# [WORK INSTRUCTIONS]
Write out exactly the lines below that run from the one containing "Binder I58->L near" through the one containing "Client: What happens with D104->E?", both included, with no other lines.

** Opening DATA FOR THIS EXERCISE block **

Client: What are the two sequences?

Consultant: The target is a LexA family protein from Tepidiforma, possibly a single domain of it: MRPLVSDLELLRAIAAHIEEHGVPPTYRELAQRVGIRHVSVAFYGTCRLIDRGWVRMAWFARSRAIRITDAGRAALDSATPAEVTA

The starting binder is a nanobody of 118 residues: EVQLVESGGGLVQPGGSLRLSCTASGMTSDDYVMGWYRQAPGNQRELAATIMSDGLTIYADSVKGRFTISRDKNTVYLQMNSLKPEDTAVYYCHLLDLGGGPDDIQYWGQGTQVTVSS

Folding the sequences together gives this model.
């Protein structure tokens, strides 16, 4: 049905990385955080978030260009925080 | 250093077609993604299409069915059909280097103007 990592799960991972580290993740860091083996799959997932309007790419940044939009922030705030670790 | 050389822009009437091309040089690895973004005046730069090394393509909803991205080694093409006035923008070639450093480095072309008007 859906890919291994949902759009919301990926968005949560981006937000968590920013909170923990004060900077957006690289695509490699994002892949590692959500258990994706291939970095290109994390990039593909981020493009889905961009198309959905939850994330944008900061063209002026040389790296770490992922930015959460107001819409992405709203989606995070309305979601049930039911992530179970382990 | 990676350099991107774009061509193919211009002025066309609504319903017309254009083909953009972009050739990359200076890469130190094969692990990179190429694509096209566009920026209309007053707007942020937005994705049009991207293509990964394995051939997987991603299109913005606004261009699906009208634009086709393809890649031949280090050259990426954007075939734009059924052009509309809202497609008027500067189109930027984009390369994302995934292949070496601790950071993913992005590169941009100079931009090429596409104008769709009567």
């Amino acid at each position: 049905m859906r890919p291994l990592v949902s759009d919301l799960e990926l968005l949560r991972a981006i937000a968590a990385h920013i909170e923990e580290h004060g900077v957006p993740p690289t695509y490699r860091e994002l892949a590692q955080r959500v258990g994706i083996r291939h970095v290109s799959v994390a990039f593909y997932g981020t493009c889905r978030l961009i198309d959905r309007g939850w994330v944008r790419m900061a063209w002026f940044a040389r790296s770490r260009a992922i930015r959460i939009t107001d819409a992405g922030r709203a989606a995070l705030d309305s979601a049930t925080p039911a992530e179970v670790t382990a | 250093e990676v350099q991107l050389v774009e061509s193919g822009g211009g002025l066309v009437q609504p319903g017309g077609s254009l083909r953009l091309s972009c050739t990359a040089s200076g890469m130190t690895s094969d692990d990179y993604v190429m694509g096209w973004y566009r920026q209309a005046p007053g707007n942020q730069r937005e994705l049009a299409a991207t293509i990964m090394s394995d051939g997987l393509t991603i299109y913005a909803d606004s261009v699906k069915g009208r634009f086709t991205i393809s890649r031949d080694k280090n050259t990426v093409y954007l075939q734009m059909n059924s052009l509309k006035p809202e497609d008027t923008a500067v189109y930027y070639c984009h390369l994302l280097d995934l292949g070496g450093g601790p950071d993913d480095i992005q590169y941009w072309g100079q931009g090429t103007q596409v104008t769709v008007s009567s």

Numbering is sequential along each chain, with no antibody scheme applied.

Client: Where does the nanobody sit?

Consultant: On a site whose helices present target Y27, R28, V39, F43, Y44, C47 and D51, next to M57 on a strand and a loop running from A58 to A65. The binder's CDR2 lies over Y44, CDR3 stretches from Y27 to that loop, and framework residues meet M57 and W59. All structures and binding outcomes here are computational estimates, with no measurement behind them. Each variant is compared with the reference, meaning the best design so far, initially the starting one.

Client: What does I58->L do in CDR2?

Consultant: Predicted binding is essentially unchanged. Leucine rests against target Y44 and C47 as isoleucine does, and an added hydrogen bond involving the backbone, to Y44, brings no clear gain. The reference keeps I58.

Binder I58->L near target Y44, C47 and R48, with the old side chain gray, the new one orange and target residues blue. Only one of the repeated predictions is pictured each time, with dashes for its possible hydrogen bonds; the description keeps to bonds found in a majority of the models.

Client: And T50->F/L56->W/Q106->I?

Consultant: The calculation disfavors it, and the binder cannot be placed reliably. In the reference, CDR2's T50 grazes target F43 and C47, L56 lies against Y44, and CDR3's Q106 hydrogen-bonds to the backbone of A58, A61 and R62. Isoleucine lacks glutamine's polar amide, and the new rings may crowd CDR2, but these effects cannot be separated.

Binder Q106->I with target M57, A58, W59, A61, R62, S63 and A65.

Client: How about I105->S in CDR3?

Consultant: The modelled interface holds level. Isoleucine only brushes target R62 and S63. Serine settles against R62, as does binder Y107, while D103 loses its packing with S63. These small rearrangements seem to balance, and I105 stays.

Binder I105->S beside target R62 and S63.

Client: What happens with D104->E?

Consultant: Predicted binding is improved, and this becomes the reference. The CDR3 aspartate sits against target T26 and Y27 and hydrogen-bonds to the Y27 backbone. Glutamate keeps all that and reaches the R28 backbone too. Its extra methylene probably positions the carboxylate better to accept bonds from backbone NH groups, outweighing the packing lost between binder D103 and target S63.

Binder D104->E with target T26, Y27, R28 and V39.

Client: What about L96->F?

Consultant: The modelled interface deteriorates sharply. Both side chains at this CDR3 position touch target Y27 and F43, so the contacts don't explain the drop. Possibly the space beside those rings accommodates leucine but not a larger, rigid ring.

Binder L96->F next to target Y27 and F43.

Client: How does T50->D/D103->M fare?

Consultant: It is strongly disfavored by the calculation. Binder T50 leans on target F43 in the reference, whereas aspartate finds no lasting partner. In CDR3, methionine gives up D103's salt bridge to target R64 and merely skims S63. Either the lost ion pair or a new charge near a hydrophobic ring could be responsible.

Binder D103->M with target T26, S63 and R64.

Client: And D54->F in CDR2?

** Closing DATA FOR THIS EXERCISE block **

# [RESPONSE]
Binder I58->L near target Y44, C47 and R48, with the old side chain gray, the new one orange and target residues blue. Only one of the repeated predictions is pictured each time, with dashes for its possible hydrogen bonds; the description keeps to bonds found in a majority of the models.

Client: And T50->F/L56->W/Q106->I?

Consultant: The calculation disfavors it, and the binder cannot be placed reliably. In the reference, CDR2's T50 grazes target F43 and C47, L56 lies against Y44, and CDR3's Q106 hydrogen-bonds to the backbone of A58, A61 and R62. Isoleucine lacks glutamine's polar amide, and the new rings may crowd CDR2, but these effects cannot be separated.

Binder Q106->I with target M57, A58, W59, A61, R62, S63 and A65.

Client: How about I105->S in CDR3?

Consultant: The modelled interface holds level. Isoleucine only brushes target R62 and S63. Serine settles against R62, as does binder Y107, while D103 loses its packing with S63. These small rearrangements seem to balance, and I105 stays.

Binder I105->S beside target R62 and S63.

Client: What happens with D104->E?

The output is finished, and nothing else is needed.